Татьяна с усилием открыла окно.
- Девушка, Вам плохо? – проговорил молодой человек. - Может «скорую»?
- У меня все хорошо. Оставьте меня в покое, – резко бросила Татьяна сквозь открытое окно, - а «скорой» не надо. У меня всё хорошо. Я и так скоро умру. Сама умру, и «скорая» не поможет.
- Да что вы такое говорите, девушка? Вы молодая такая, красивая, Вам жить надо!
- Рак у меня, вот и умру, – неожиданно для себя выпалила Татьяна.
- Да может, это неправда вовсе. У меня вон тестю три раза говорили, что у него рак, а он до сих пор живёт. Живее всех живых будет. Они ведь там то анализы перепутают, то перестрахуются. Сказали вам, не подумав, а вы и взаправду умирать собрались. Вам ещё детей рожать и рожать.
От неожиданности Татьяна машинально открыла дверь, вышла, всем телом тяжело привалилась к машине.

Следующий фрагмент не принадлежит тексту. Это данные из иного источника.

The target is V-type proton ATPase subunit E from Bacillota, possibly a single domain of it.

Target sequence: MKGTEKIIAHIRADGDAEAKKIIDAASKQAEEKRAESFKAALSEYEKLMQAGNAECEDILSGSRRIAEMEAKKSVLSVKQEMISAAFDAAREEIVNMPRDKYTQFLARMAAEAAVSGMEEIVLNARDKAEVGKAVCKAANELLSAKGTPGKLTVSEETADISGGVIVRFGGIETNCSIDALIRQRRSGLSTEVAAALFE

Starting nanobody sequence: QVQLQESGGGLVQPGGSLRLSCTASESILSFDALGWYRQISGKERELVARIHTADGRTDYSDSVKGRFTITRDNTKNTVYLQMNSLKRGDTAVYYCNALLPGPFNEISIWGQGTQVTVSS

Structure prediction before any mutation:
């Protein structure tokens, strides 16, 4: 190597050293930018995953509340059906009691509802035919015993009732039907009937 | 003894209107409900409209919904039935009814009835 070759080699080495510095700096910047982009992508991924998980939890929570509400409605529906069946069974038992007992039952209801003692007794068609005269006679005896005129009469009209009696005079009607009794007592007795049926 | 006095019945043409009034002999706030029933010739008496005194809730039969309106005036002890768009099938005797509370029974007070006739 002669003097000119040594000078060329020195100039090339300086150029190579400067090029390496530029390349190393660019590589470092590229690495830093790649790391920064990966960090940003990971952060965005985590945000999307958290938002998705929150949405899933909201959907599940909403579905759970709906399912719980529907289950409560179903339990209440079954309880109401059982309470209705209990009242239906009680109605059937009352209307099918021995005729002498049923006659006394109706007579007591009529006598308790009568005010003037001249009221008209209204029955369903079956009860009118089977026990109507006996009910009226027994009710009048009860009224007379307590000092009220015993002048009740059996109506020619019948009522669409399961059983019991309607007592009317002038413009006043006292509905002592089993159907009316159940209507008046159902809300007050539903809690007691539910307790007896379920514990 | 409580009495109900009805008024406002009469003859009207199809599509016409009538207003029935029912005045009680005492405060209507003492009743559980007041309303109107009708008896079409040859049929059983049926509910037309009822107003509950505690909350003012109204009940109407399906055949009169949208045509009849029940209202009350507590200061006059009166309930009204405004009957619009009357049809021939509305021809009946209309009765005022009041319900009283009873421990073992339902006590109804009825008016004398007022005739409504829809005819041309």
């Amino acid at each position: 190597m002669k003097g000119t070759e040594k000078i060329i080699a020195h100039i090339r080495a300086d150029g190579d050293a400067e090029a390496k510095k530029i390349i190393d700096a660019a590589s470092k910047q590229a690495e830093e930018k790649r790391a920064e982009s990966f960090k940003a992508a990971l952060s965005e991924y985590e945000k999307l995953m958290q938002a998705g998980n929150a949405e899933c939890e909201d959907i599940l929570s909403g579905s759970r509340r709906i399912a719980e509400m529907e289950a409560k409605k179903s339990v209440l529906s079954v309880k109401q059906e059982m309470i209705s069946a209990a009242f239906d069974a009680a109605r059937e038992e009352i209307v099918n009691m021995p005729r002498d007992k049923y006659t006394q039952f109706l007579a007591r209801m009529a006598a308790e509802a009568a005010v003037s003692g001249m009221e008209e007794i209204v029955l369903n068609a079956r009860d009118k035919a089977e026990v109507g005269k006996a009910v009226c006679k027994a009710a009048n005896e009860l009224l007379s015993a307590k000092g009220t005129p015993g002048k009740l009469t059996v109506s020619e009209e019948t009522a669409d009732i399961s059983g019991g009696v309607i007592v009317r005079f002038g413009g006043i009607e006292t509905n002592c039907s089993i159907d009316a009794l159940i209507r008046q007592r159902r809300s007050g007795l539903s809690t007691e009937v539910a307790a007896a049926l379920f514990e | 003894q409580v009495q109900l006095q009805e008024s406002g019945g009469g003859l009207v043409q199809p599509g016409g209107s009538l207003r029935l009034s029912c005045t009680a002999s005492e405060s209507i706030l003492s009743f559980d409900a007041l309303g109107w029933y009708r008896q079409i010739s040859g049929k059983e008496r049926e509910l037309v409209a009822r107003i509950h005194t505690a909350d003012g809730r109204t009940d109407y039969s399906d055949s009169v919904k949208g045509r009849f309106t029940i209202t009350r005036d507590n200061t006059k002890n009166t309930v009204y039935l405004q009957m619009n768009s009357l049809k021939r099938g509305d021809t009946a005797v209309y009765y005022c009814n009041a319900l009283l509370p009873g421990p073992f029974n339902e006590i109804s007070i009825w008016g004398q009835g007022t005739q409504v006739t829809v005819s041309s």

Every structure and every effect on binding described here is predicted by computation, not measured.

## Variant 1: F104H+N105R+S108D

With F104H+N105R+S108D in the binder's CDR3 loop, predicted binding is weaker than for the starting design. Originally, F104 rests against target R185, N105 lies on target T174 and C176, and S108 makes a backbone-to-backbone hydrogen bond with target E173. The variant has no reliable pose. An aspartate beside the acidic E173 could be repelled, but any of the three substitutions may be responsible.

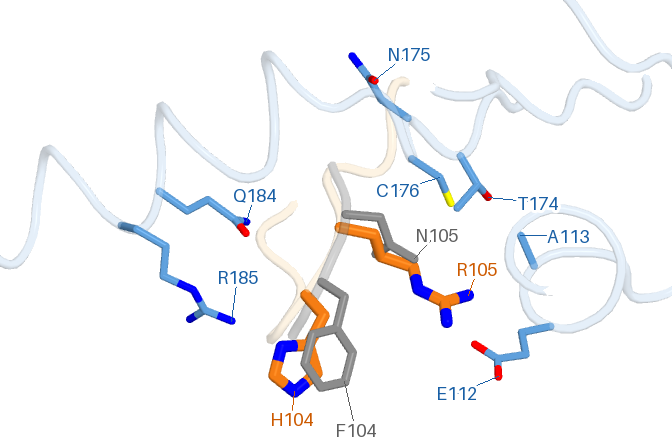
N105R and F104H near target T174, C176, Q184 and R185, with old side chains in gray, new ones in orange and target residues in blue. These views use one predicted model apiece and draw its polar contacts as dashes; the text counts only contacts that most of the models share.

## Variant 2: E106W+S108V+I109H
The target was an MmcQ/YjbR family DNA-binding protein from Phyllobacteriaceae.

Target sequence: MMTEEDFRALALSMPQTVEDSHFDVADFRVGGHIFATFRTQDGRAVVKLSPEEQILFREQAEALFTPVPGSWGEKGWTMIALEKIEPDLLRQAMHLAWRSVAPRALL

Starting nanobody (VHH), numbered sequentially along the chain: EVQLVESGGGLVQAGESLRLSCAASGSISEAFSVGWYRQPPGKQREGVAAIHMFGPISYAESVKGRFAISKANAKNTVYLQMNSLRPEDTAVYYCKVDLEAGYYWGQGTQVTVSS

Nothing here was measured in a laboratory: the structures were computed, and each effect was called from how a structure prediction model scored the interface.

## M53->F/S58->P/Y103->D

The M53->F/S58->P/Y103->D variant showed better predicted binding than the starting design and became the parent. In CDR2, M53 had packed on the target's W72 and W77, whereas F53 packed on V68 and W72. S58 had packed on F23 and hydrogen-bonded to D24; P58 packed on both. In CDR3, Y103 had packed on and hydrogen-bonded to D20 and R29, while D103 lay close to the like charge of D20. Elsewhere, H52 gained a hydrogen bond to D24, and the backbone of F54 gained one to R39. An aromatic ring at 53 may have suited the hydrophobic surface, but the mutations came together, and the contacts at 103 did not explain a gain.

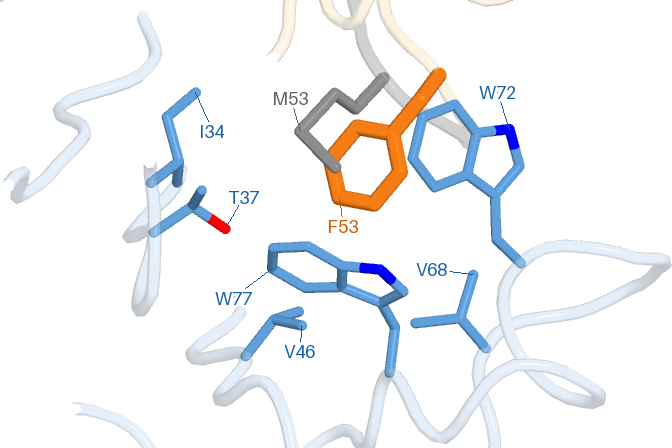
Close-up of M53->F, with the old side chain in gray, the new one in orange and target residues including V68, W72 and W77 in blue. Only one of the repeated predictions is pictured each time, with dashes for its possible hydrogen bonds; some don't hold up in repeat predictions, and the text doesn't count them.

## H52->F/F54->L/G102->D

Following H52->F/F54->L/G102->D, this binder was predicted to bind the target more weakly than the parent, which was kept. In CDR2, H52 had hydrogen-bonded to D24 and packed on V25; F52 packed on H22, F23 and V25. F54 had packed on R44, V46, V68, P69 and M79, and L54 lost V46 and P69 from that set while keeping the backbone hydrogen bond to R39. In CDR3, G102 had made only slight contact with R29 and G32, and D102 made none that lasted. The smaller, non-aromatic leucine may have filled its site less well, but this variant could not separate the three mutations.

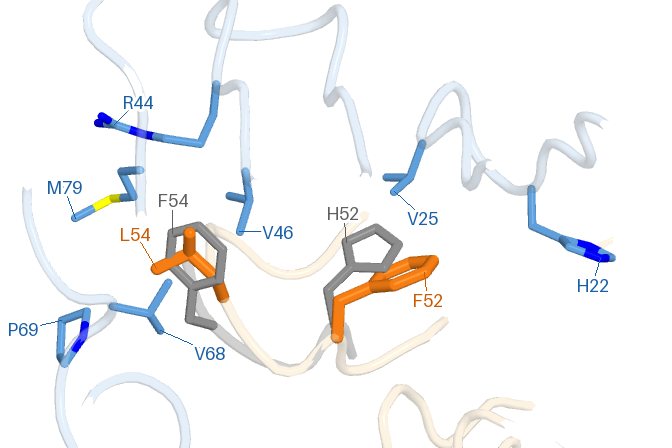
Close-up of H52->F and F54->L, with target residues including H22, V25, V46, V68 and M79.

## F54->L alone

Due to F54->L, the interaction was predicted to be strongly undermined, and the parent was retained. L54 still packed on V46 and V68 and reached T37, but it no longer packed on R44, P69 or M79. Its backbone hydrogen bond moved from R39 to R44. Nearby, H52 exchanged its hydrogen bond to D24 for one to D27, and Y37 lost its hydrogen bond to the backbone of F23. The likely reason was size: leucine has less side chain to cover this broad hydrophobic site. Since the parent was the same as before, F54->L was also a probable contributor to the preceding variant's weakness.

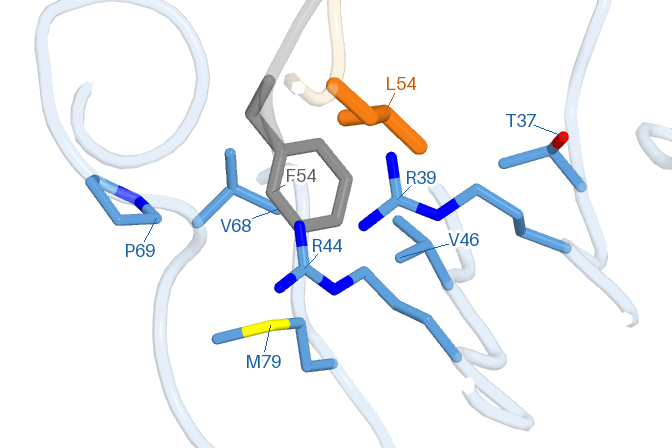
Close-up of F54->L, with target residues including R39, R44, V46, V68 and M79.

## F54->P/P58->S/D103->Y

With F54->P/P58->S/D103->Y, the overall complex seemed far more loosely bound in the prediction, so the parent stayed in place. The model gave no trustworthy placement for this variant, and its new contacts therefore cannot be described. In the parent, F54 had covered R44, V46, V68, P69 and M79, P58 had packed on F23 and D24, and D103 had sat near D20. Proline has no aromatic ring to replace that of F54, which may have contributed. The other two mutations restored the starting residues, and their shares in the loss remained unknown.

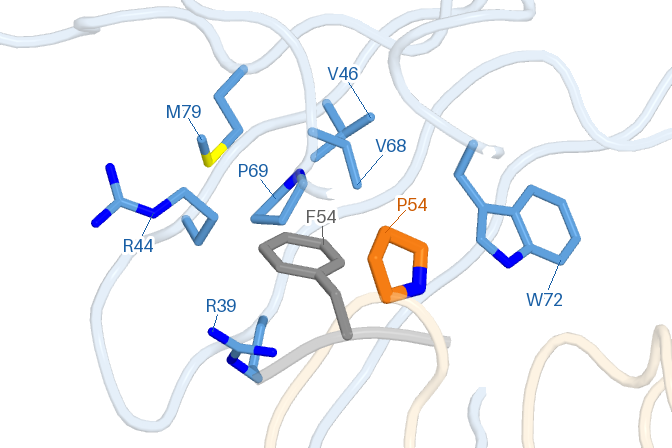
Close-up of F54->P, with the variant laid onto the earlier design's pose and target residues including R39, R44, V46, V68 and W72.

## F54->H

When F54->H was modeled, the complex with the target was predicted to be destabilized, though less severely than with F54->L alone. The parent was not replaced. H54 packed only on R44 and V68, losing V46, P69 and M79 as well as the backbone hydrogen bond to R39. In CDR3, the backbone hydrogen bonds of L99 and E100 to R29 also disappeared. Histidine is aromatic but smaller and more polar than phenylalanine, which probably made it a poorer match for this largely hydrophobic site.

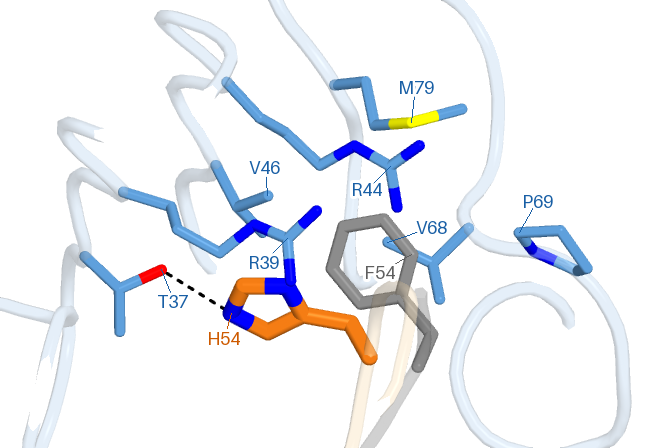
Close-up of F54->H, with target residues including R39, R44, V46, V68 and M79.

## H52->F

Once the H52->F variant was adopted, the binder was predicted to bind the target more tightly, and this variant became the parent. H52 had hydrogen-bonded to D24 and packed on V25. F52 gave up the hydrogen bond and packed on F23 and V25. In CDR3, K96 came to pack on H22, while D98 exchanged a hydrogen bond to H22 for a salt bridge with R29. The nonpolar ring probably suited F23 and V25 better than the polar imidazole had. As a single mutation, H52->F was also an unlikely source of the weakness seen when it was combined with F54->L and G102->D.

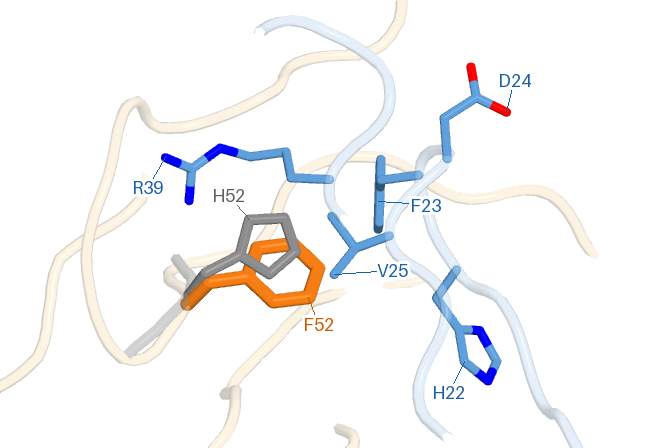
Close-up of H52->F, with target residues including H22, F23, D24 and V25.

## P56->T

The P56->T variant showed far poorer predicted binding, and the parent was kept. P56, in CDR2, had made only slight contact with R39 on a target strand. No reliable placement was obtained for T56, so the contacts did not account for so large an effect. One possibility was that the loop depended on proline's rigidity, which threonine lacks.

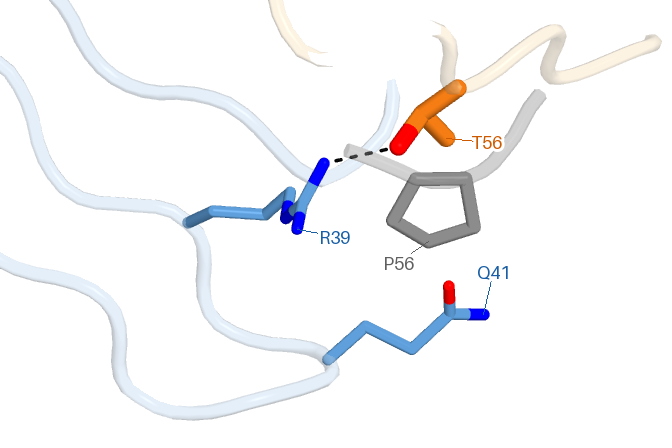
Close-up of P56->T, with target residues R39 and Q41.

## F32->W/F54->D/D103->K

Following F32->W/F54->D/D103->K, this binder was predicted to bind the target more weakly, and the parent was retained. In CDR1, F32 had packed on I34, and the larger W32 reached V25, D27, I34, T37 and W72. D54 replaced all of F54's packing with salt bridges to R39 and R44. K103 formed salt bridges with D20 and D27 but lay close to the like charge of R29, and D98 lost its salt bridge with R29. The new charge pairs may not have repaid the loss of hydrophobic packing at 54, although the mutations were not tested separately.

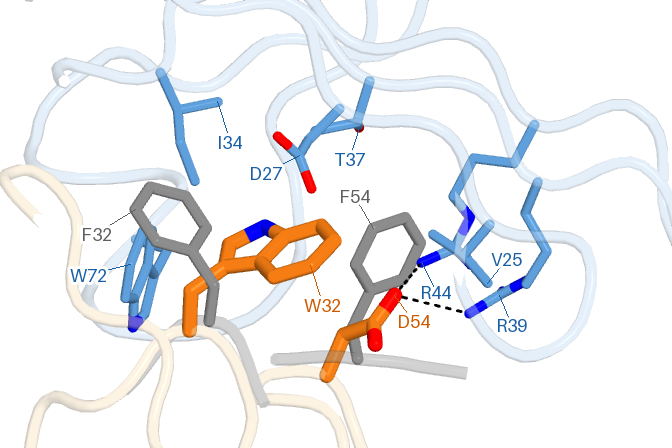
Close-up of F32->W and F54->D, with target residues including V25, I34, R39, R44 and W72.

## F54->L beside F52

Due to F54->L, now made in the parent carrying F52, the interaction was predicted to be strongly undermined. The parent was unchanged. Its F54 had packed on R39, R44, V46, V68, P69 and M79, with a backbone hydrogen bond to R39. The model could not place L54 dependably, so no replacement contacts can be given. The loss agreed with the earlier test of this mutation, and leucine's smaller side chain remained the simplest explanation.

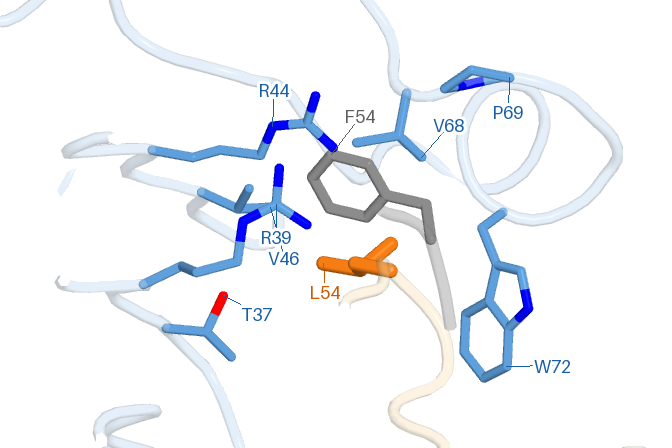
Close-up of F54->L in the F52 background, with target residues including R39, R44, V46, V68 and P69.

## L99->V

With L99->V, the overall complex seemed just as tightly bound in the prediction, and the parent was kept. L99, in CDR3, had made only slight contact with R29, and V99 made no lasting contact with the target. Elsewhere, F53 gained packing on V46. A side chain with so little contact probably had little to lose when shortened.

- Детей же рожать ещё надо, - глядя прямо ей в глаза, ещё раз проговорил парень, как будто хотел напомнить о самом главном, о самом ценном в этой жизни.
- А и, правда. Что это я? – бессильным шёпотом проговорила Татьяна. – Детей же надо.
- Девушка, вы посидите, не ездите пока никуда, я вам сейчас кофейку принесу. Попьёте, развеетесь. Мысли чёрные и уйдут. Только дождитесь меня. Не заводите машину.
- Хорошо, не буду заводить, не поеду, – через слёзы застилающие глаза, она совсем смутно видела парня, - я дождусь Вас, дождусь, не волнуйтесь.
Молодой полицейский широкими прыжками буквально понёсся к ближайшей уличной кофейне. Он всё время оглядывался, как бы желая удостовериться, что Татьяна точно выполняет его просьбу и не пытается завести машину.